Le 8 novembre 1793, un décret impose le tutoiement dans les administrations. Quelques jours plus tard, le conventionnel Basire demande qu’on ordonne aux citoyens de se tutoyer. En vain. Thuriot lui répond : « On sait bien que le vous est absurde, que c’est une faute contre la langue de parler à une personne comme on parlerait à deux, à plusieurs, mais aussi, n’est-il pas contraire à la liberté de prescrire aux citoyens la manière dont ils doivent s’exprimer ? Ce n’est pas un crime de parler mal le français. »

Dans la correspondance entre Antoine et Magdeleine Morand, on découvre que le tutoiement s’impose pendant l’été 1794, alors qu’il est en exil à Briançon depuis des mois : « que ta lettre chère amie du 23 me fait plaisir, elle est charmante, je la trouve des plus précieuses, juge de mon bonheur tu m’y permets de te tutoyer, ha garde toi de te raviser, voilà qui est fait et pour toujours. » On trouve également, dans le fonds Morand, la copie de la main d’Antoine du quatrain intitulé De Jean-Jacques prenons le ton.

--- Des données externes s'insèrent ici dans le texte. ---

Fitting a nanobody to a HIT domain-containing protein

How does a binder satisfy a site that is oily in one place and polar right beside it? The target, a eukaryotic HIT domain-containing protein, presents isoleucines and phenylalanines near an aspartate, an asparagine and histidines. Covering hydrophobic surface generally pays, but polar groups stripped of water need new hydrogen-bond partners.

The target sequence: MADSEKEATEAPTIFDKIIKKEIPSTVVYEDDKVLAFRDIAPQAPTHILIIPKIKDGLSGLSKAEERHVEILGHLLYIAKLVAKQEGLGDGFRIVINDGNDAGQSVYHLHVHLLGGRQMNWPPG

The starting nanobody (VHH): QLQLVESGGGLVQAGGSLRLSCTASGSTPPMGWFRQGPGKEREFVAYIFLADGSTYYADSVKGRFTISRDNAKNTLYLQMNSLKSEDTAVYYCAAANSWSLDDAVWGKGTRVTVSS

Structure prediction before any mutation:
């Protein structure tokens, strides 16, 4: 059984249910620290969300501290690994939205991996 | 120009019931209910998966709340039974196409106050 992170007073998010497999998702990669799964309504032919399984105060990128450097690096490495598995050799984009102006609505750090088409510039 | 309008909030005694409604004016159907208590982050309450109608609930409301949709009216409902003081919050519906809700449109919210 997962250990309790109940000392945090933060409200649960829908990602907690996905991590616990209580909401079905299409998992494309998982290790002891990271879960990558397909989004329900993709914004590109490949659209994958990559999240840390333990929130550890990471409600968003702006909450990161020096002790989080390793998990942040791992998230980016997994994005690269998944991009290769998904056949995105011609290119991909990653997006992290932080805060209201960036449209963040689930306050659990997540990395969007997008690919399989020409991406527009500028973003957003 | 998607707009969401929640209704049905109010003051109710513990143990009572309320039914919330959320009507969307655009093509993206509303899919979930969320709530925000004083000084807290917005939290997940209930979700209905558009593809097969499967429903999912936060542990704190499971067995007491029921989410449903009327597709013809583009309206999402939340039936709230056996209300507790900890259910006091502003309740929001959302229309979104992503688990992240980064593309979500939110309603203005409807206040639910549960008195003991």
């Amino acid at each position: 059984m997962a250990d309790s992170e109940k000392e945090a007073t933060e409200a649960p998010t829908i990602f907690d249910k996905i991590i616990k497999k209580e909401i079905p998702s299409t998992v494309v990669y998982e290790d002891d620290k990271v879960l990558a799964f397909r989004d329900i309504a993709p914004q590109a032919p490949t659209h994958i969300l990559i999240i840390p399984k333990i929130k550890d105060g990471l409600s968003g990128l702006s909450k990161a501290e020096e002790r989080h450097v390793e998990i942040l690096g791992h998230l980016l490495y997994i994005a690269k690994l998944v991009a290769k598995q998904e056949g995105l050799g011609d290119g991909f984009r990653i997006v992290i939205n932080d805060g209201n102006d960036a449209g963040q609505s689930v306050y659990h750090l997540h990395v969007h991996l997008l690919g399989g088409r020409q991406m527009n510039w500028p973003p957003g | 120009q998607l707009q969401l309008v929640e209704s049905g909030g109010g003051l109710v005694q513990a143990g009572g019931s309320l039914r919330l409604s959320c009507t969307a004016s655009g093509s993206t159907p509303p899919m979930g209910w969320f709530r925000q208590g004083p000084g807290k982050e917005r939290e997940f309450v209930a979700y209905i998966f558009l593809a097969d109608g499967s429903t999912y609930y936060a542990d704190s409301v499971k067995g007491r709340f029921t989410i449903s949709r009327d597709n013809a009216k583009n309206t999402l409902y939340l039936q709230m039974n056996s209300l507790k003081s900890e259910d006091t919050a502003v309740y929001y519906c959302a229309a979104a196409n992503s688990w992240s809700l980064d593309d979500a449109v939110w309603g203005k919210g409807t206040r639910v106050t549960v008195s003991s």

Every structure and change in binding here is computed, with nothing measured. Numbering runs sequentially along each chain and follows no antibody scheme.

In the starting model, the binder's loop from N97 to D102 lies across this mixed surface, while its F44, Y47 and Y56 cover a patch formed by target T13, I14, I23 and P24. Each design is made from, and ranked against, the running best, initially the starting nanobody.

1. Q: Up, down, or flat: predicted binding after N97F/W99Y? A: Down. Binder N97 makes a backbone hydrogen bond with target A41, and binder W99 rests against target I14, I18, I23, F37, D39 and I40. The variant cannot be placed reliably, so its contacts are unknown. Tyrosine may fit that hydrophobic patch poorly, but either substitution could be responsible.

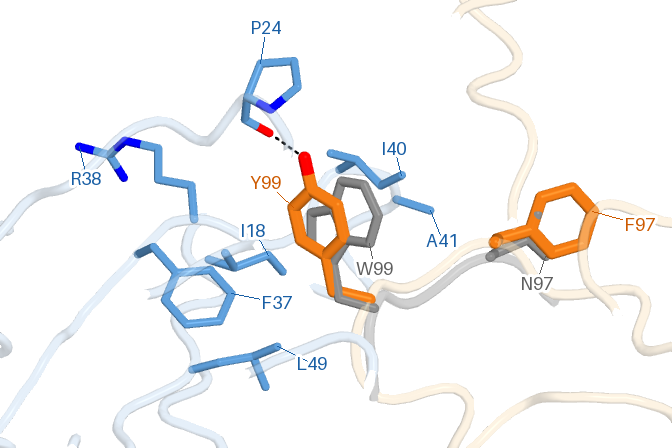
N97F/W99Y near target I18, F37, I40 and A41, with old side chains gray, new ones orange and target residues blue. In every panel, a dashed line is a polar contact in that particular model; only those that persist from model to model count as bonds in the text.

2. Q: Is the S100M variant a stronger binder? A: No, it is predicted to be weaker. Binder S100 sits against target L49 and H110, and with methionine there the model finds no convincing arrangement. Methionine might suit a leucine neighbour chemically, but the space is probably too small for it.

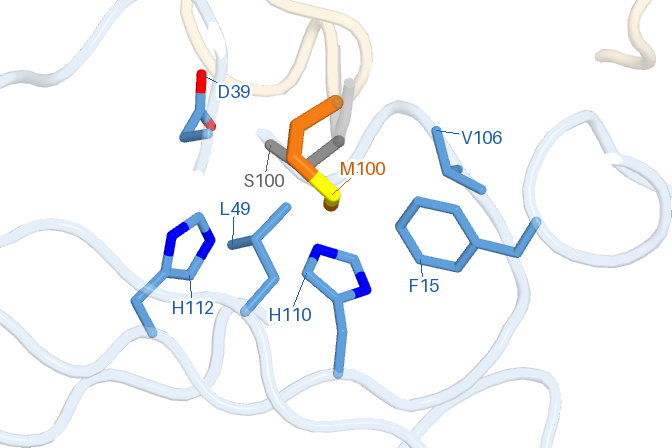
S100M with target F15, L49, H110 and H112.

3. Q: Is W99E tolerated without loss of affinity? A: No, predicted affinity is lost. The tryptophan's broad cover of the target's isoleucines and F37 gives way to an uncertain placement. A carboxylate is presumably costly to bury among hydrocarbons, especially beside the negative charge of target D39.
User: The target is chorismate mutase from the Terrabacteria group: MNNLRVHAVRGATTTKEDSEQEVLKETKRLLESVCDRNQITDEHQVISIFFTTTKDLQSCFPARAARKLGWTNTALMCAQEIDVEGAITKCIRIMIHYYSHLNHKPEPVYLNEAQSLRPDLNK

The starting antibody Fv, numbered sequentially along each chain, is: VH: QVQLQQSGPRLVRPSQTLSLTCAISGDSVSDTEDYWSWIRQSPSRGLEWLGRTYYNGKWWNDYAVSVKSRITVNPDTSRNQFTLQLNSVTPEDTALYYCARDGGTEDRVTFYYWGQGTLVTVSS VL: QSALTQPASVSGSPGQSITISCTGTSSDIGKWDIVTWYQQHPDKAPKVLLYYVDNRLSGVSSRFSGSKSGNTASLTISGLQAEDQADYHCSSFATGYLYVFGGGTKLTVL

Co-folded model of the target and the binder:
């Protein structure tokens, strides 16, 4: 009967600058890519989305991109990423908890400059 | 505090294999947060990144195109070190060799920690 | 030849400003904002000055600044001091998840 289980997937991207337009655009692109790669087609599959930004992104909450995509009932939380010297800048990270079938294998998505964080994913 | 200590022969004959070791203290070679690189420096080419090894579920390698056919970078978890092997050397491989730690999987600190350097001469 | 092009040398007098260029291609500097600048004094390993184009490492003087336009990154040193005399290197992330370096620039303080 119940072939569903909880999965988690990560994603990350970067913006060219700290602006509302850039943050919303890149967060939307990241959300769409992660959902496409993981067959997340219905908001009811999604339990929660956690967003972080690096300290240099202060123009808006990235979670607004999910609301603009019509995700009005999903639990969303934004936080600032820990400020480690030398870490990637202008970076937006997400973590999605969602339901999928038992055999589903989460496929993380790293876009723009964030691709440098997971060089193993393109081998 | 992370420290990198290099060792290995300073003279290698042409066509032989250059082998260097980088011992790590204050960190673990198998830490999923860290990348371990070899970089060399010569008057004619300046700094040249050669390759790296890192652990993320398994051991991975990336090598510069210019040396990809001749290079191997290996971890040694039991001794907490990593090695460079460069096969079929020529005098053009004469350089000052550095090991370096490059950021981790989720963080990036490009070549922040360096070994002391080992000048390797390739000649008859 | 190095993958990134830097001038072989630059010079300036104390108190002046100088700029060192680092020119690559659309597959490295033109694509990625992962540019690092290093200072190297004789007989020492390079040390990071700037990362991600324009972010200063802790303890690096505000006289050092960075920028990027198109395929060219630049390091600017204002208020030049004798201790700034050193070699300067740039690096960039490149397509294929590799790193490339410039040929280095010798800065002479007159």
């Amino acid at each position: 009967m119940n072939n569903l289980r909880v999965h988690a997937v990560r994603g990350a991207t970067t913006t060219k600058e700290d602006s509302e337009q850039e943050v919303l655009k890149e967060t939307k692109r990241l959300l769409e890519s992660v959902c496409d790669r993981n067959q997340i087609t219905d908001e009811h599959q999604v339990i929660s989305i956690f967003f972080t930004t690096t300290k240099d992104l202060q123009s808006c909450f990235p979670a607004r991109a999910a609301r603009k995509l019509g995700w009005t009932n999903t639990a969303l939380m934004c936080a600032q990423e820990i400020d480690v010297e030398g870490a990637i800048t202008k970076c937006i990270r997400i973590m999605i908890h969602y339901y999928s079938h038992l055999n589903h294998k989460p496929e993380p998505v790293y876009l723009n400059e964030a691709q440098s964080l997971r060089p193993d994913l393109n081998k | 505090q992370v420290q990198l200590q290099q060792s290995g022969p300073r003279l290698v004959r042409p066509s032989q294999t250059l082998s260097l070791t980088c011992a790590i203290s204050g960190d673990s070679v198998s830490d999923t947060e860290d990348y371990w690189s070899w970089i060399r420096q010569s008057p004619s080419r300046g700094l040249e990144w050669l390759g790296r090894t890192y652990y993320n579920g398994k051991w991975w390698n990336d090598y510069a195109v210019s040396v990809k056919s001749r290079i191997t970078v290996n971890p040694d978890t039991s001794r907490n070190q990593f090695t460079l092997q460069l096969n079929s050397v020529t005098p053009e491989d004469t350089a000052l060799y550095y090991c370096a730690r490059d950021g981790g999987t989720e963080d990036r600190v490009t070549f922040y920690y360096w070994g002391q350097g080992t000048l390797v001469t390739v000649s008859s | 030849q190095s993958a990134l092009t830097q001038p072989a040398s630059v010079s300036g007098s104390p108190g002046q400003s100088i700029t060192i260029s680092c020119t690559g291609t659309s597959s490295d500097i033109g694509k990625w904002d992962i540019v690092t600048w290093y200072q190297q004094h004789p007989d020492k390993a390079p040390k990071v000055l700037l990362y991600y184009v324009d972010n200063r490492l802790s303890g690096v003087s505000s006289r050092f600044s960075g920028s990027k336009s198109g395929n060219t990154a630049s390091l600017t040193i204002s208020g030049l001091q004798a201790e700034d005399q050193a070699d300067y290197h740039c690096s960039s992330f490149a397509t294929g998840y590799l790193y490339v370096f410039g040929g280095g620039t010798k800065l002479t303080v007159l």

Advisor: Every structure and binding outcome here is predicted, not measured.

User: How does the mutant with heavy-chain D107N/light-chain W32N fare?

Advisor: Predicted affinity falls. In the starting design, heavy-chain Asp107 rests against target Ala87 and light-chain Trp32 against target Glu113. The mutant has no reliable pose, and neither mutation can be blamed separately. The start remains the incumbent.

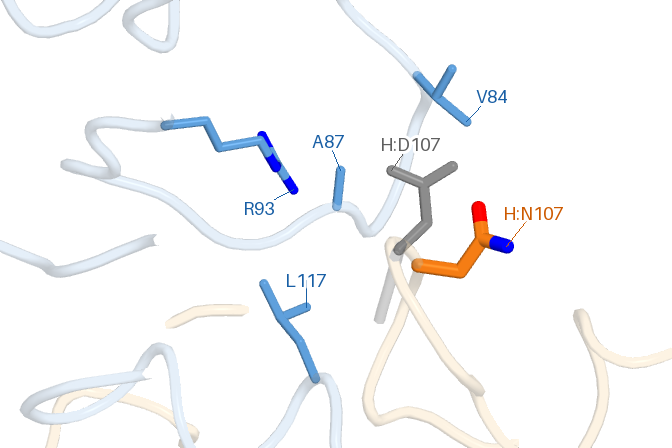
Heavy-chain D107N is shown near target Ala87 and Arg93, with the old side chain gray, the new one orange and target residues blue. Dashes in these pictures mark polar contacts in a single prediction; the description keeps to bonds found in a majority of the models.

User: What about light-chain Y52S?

« De Jean Jacques prenons le ton
Et ne parlons que son langage
Que Vous ne soit plus de saison
D’un couple heureux soyons l’image
Vous effarouche les amours
Et Toi les ramène toujours.

Tu tiens à Vous, peut être à moi
Moi, j’aime Toi, c’est ma folie
Et tel est mon amour pour Toi
Que pour Toi seul j’aime la vie
Vous effarouche les amours
Et Toi les ramène toujours.

Ce vilain Vous peint la froideur
Ce joli Toi peint la tendresse
Vous souvent afflige le cœur
Toi bien placé, comblé d’ivresse
Vous effarouche les amours
Et Toi les ramène toujours

Plus donc de Vous, mais fêtons toi
Toi fixe à jamais mon hommage
Quelqu’un dira : mais c’est la loi
Je suis mon cœur et non l’usage,
Vous effarouche les amours
Et Toi les ramène toujours.

Ce quatrain a été maintes fois reproduit dans les ouvrages de grammaire qui s’en servaient pour exemplifier l’usage du Vous à la troisième personne du singulier, lorsqu’il est pris substantivement. L’un d’entre eux, publié à Lyon, pouvait être passé entre les mains d’Antoine, peut-être par l’intermédiaire de Magdeleine elle-même puisqu’il s’agissait d’une grammaire à l’usage des dames. Cf. La cantatrice grammairienne…Ouvrage destiné aux Dames…, par Abbé ***, de Grenoble, à Genève, et se trouve à Lyon, 1788, p. 200 : « Cette chanson charmante a été faite à Erménonville, par Mad. de Carl**, qui ayant appris que J. J. Rousseau tutoyait sa femme, exigea que son mari en usât de même à son égard. » Nous avons rétabli les italiques que, bien entendu, Antoine n’a pas reproduites sur son manuscrit. Ce quatrain se trouve dans le dossier 14 ii 028.